Items from a data source:
>>

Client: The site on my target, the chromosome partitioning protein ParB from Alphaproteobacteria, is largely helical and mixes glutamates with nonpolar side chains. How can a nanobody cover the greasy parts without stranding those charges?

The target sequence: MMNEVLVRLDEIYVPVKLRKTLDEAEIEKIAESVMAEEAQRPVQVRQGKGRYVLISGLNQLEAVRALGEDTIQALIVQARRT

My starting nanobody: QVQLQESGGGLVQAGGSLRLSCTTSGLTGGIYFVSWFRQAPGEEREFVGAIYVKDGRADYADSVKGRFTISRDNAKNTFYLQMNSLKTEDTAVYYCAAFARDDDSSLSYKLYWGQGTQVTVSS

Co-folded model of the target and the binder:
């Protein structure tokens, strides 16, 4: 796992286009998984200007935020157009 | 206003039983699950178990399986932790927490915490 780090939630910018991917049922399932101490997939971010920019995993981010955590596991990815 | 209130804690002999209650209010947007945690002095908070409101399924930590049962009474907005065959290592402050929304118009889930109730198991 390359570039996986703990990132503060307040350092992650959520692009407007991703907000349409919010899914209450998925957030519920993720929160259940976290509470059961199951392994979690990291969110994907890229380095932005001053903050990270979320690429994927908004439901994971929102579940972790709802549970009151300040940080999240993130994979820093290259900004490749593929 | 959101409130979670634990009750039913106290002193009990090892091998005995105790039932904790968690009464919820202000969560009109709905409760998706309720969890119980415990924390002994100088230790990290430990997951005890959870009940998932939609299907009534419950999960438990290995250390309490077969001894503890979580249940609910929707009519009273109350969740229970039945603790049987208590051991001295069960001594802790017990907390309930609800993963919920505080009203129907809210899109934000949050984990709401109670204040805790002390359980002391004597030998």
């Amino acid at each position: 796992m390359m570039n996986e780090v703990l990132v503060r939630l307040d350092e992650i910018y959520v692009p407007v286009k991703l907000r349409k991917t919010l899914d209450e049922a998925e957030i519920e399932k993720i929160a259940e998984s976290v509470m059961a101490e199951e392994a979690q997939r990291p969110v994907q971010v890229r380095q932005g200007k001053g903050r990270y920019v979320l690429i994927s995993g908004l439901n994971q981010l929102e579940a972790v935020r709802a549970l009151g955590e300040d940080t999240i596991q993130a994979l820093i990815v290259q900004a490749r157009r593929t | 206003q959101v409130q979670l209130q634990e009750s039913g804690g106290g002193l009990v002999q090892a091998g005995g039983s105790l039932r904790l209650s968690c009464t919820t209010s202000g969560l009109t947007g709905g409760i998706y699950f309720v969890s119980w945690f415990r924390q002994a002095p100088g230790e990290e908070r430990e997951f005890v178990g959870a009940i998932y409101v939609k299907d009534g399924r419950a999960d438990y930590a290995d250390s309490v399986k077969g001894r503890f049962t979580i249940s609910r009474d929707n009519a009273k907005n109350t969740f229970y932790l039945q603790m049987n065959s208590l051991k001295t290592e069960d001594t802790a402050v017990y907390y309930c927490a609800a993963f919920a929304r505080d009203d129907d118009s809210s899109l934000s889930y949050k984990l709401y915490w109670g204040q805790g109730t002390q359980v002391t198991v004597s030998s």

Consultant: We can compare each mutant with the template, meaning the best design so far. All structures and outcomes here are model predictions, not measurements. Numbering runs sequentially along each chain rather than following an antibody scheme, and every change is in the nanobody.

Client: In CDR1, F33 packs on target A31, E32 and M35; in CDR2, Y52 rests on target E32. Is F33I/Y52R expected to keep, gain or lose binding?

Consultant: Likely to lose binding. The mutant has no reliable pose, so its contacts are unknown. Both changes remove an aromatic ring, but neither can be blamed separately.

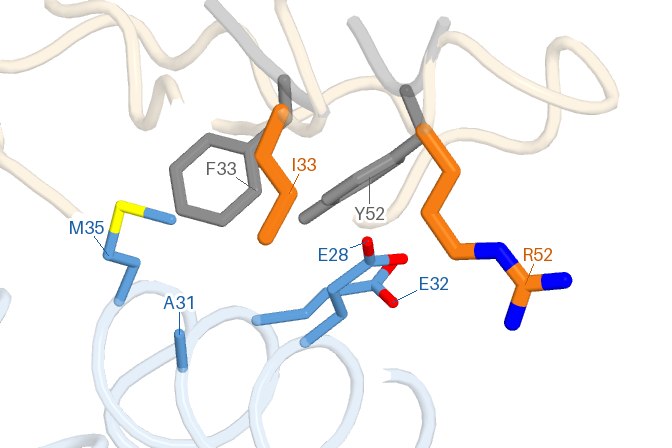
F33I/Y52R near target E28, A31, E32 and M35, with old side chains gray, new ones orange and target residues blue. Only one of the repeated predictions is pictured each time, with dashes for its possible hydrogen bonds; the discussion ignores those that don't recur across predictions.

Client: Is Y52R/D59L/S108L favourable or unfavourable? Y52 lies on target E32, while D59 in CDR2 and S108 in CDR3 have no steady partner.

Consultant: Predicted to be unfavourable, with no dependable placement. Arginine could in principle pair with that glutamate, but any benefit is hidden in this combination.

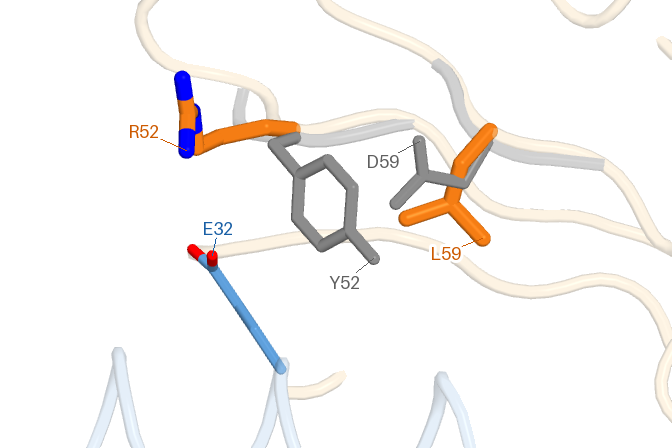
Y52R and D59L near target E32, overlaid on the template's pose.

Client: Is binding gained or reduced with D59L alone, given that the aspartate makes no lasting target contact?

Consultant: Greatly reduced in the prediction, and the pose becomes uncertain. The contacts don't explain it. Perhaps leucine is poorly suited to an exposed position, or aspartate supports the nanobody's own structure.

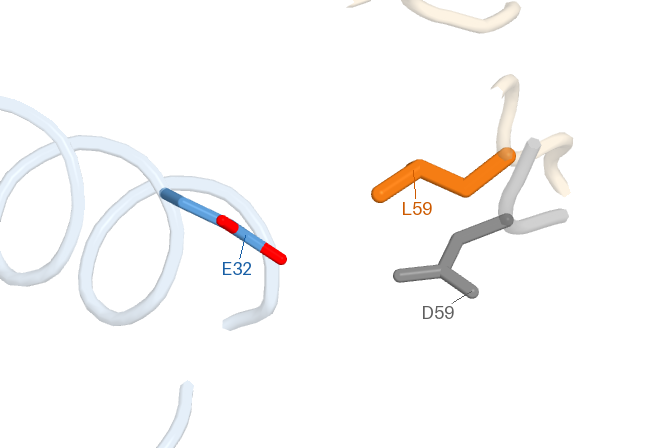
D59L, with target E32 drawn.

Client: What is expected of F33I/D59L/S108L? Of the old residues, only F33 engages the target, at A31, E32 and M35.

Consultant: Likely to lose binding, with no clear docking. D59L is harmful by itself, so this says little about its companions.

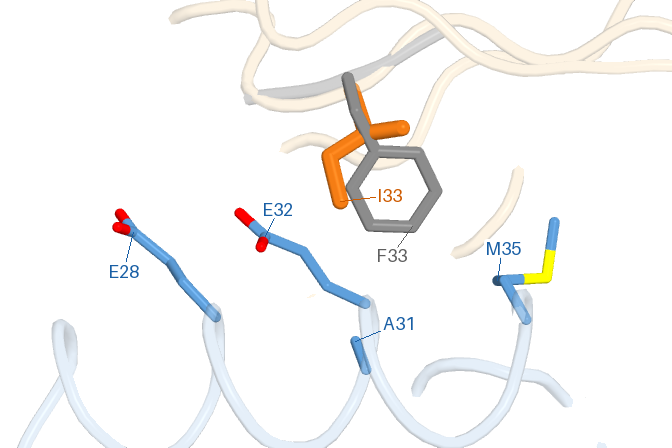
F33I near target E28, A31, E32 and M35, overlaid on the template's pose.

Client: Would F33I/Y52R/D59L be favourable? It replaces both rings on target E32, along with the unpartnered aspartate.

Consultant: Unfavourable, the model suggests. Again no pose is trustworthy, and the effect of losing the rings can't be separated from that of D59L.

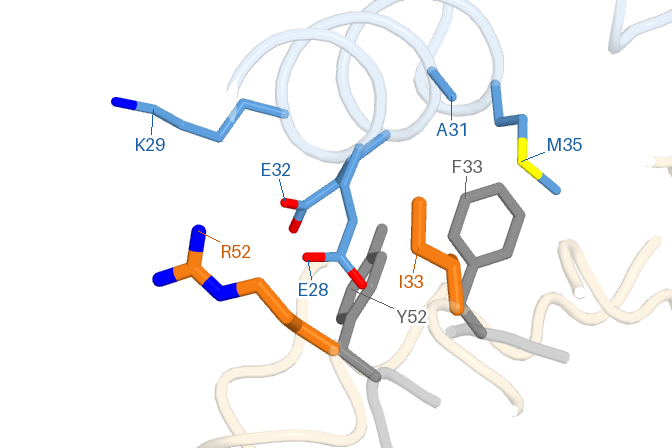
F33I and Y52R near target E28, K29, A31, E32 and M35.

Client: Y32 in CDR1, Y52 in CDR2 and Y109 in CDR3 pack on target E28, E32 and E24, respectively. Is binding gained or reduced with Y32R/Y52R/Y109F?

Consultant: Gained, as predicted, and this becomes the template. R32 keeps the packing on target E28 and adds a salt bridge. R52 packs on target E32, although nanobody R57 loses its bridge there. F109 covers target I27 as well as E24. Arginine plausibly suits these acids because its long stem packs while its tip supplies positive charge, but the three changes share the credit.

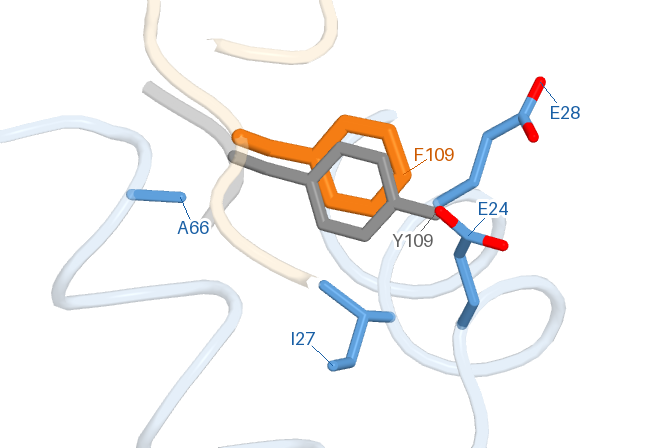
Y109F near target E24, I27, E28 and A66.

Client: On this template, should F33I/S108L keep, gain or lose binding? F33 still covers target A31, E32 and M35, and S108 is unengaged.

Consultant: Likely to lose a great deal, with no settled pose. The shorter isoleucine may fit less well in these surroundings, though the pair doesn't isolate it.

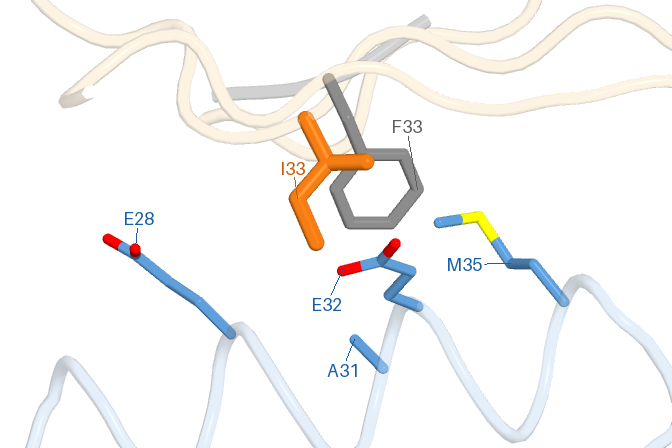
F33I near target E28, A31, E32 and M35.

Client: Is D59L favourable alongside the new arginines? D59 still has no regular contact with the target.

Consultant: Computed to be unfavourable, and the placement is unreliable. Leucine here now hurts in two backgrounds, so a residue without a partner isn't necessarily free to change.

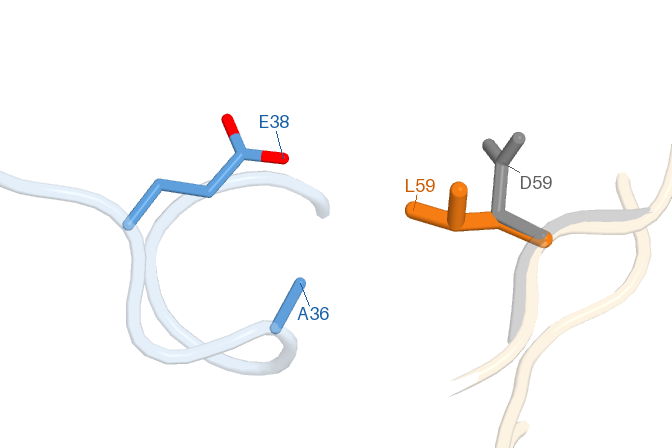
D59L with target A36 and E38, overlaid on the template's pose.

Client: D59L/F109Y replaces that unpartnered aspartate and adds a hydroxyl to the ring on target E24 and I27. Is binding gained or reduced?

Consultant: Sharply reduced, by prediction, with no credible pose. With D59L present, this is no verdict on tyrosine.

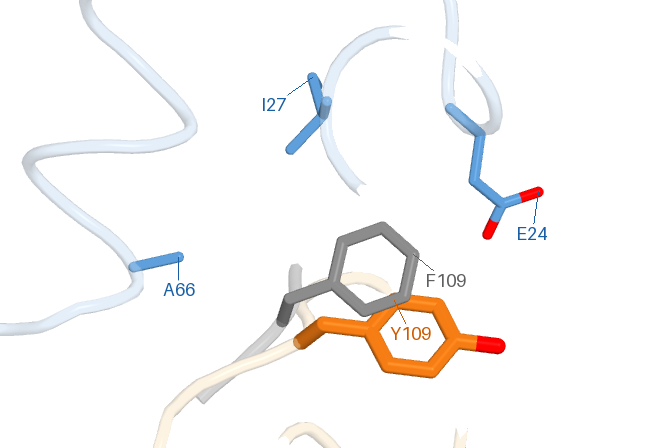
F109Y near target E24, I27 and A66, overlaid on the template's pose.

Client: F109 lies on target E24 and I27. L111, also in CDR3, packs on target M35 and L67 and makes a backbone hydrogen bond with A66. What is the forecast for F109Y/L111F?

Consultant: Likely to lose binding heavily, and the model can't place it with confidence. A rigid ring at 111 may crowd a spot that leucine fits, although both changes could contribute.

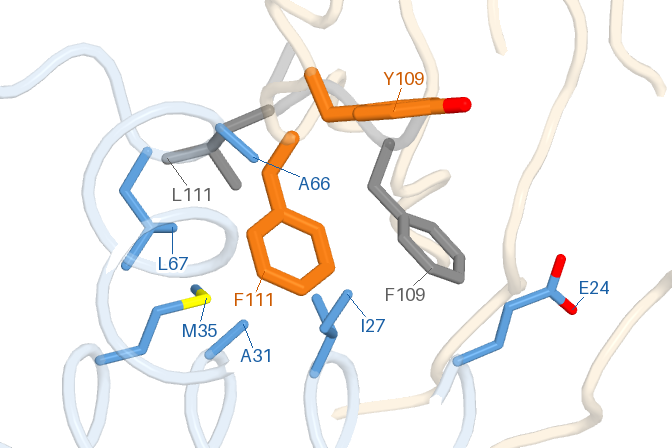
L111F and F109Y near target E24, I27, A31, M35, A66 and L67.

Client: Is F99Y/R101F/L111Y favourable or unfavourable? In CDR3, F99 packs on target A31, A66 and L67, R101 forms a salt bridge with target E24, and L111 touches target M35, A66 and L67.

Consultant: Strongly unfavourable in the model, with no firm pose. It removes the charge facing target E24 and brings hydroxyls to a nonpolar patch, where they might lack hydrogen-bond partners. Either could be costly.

<<

Pick out and copy the lines of the entries that hold the string "those".

Client: The site on my target, the chromosome partitioning protein ParB from Alphaproteobacteria, is largely helical and mixes glutamates with nonpolar side chains. How can a nanobody cover the greasy parts without stranding those charges?
F33I/Y52R near target E28, A31, E32 and M35, with old side chains gray, new ones orange and target residues blue. Only one of the repeated predictions is pictured each time, with dashes for its possible hydrogen bonds; the discussion ignores those that don't recur across predictions.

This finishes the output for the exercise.